2.] expire ninety days after any one or more of the following conditions are met:
(1) The aggregate dispensing fee paid to pharmacists per prescription is less than the fiscal year 2003 dispensing fees reimbursement amount; or
(2) The formula used to calculate the reimbursement for products dispensed by pharmacies is changed resulting in lower reimbursement in the aggregate than provided in fiscal year 2003; or
(3) June 30, 2005.
The provisions of sections 338.500 to 338.550 shall not apply to pharmacies domiciled or headquartered outside this state which are engaged in prescription drug sales that are delivered directly to patients within this state via common carrier, mail or a carrier service.

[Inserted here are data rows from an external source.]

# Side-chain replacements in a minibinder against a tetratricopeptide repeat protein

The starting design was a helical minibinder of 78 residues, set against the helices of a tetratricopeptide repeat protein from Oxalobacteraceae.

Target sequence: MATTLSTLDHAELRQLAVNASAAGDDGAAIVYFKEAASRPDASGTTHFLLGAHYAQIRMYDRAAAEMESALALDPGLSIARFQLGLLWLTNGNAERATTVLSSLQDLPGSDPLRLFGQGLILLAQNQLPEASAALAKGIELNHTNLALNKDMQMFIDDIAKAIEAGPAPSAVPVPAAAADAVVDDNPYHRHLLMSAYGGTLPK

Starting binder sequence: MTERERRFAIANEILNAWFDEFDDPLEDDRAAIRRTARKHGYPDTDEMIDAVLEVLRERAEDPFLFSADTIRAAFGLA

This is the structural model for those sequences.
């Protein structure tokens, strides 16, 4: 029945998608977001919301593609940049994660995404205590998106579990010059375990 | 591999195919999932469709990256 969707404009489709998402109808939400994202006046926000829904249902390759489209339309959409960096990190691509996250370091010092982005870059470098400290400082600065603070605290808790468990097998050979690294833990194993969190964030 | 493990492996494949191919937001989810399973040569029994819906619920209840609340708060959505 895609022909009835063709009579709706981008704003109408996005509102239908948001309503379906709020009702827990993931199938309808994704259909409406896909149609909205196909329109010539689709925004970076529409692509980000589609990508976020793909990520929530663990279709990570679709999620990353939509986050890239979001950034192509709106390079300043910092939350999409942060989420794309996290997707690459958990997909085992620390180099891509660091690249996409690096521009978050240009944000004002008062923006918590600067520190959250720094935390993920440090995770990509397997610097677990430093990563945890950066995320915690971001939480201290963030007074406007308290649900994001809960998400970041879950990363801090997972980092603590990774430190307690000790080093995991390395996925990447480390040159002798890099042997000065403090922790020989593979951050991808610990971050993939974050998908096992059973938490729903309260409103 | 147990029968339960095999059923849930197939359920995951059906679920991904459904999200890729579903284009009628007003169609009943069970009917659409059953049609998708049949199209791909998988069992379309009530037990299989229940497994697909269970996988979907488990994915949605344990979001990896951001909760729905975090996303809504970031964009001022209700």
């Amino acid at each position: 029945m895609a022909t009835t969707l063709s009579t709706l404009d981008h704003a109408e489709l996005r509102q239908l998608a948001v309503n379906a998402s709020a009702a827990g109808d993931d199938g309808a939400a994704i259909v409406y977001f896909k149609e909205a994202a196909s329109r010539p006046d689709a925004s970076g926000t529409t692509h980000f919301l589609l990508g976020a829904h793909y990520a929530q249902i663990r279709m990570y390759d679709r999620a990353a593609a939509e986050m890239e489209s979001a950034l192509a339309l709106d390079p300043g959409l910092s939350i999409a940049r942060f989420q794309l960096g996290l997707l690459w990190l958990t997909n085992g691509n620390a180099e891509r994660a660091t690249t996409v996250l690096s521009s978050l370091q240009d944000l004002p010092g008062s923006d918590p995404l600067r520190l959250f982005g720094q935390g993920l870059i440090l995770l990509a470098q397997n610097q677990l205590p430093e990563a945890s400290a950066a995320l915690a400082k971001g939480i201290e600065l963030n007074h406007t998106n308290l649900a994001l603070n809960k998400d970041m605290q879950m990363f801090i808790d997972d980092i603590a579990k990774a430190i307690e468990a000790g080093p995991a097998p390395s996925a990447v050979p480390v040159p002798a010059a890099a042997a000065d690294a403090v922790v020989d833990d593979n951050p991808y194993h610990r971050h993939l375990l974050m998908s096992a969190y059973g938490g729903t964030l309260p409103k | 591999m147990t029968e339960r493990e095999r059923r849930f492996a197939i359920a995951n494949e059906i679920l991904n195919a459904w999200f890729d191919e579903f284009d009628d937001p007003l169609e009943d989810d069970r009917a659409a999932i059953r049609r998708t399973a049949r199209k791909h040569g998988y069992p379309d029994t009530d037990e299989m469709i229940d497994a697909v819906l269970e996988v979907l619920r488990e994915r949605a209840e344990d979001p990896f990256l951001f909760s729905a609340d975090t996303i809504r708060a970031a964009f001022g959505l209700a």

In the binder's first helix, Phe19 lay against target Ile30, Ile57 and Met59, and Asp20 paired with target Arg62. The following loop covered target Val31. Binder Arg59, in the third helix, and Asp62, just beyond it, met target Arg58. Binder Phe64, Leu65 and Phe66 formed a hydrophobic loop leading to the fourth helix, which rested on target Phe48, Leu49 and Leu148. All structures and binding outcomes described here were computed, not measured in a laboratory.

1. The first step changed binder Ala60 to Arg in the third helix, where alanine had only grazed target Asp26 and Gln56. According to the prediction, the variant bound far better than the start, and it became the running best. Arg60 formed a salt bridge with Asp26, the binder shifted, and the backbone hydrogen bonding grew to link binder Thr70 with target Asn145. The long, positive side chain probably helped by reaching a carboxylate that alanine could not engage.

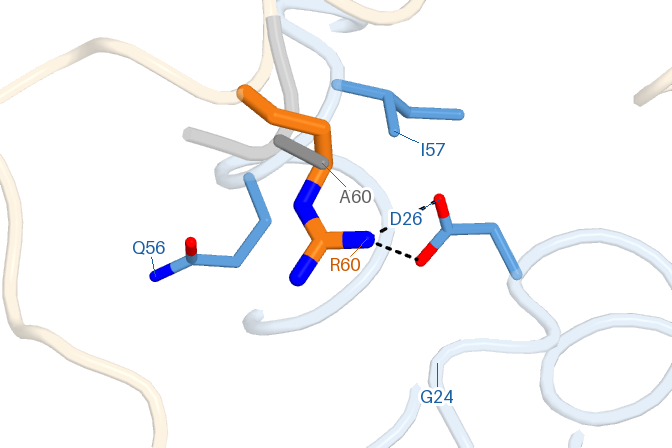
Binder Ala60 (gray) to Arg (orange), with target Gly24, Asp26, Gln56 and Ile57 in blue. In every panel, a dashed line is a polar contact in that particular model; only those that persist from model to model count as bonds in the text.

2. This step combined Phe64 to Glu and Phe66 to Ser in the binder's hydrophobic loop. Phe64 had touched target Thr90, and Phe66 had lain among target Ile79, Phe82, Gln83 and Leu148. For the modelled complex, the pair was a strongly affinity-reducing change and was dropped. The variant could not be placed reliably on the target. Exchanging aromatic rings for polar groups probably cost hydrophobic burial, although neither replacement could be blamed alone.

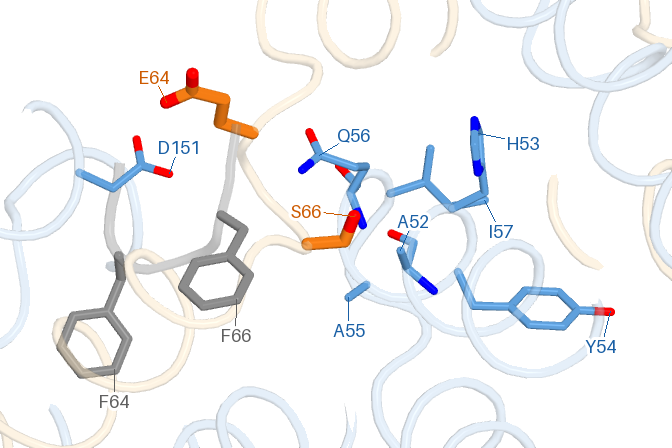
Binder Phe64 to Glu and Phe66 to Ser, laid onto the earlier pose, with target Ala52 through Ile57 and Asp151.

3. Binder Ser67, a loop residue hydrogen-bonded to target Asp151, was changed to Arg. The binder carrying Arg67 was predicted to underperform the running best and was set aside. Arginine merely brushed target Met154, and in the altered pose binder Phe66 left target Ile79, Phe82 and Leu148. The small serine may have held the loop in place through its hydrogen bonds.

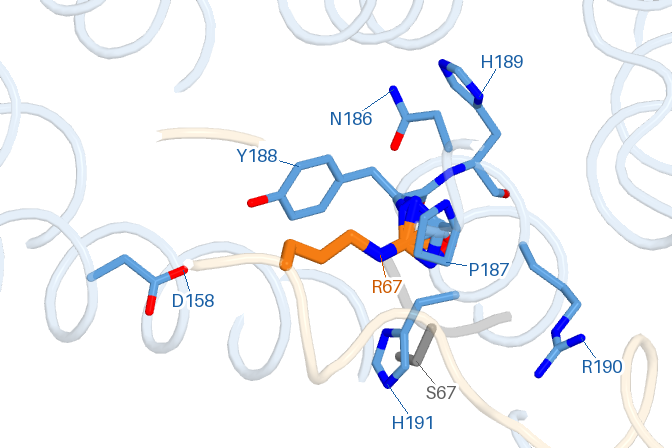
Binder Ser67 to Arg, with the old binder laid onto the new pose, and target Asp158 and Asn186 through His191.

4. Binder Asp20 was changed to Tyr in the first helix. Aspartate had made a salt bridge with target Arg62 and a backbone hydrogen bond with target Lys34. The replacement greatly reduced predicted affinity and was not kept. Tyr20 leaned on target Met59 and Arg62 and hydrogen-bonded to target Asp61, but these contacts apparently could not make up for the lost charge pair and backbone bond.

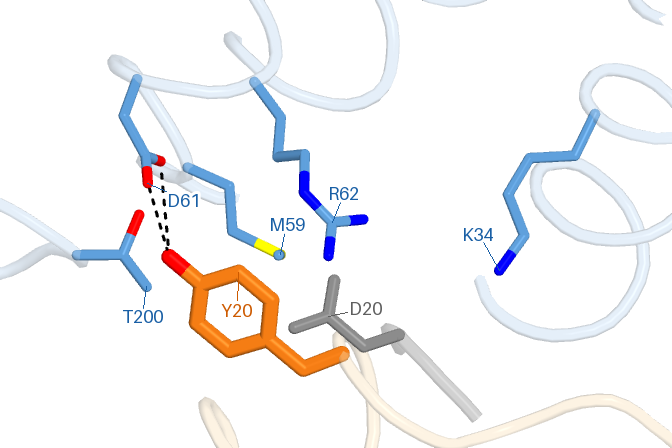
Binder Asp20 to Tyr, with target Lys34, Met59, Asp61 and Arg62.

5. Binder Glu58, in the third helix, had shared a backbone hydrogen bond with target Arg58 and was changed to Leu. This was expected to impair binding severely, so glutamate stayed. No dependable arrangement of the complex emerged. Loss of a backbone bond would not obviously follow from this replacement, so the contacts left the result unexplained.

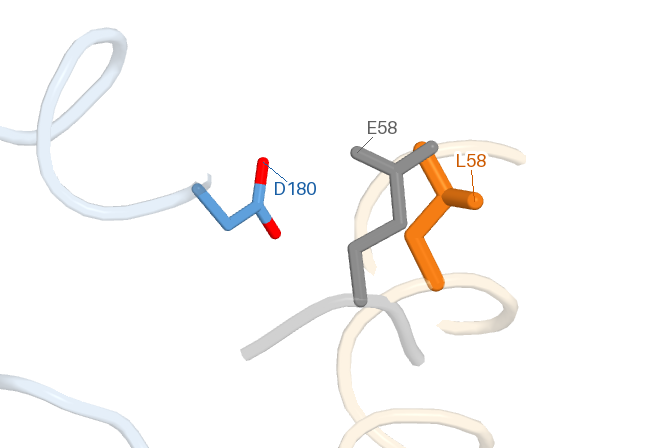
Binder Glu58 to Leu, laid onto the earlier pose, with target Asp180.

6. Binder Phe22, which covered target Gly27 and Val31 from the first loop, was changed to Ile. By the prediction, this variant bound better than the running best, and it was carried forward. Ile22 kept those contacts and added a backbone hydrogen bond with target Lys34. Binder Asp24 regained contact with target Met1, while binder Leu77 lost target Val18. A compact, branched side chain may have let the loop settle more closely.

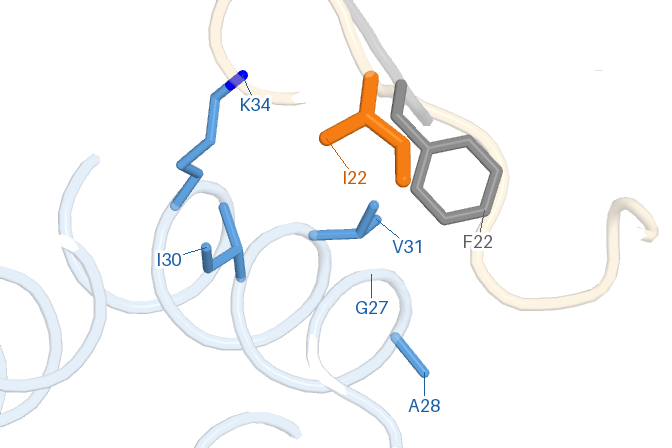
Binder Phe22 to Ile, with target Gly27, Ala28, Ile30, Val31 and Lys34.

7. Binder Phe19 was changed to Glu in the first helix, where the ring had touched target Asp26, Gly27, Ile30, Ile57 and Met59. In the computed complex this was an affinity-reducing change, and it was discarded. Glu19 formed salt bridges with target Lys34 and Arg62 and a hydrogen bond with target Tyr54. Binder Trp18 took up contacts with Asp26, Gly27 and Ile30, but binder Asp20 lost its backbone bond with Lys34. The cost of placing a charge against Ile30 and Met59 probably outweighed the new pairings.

[3.] 2. Sections 338.500 to 338.550 shall expire on June 30, 2003.
[338.501. In fiscal year 2003, the amount generated by the tax imposed pursuant to section 338.500, less any amount paid pursuant to section 338.545, shall be used in the formula necessary to qualify for the calculations included in house bill 1102, section 2.325 through section 2.333 as passed by the ninety-first general assembly, second regular session.]
[338.525. If a pharmacy's gross retail prescription receipts are included in the revenue assessed by the federal reimbursement allowance or the nursing facility reimbursement allowance, the proportion of those taxes paid or the entire tax due shall be allowed as a credit for the pharmacy tax due pursuant to section 338.500.]
[338.545. 1. The Medicaid pharmacy dispensing fee shall be adjusted to include a supplemental payment amount equal to the tax assessment due plus ten percent.
2. The amount of the supplemental payment shall be adjusted once annually beginning July first or once annually after the initial start date of the pharmacy tax, whichever is later.
3. If the pharmacy tax required by sections 338.500 to 338.550 is declared invalid, the pharmacy dispensing fee for the Medicaid program shall be the same as the amount required on July 1, 2001.]
Section B. Because immediate action is necessary to ensure the fiscal stability of the Senior Rx program, the repeal and reenactment of section 208.565 of this act is deemed necessary for the immediate preservation of the public health, welfare, peace, and safety, and is hereby declared to be an emergency act within the meaning of the constitution, and the repeal and reenactment of section 208.565 of this act shall be in full force and effect upon its passage and approval.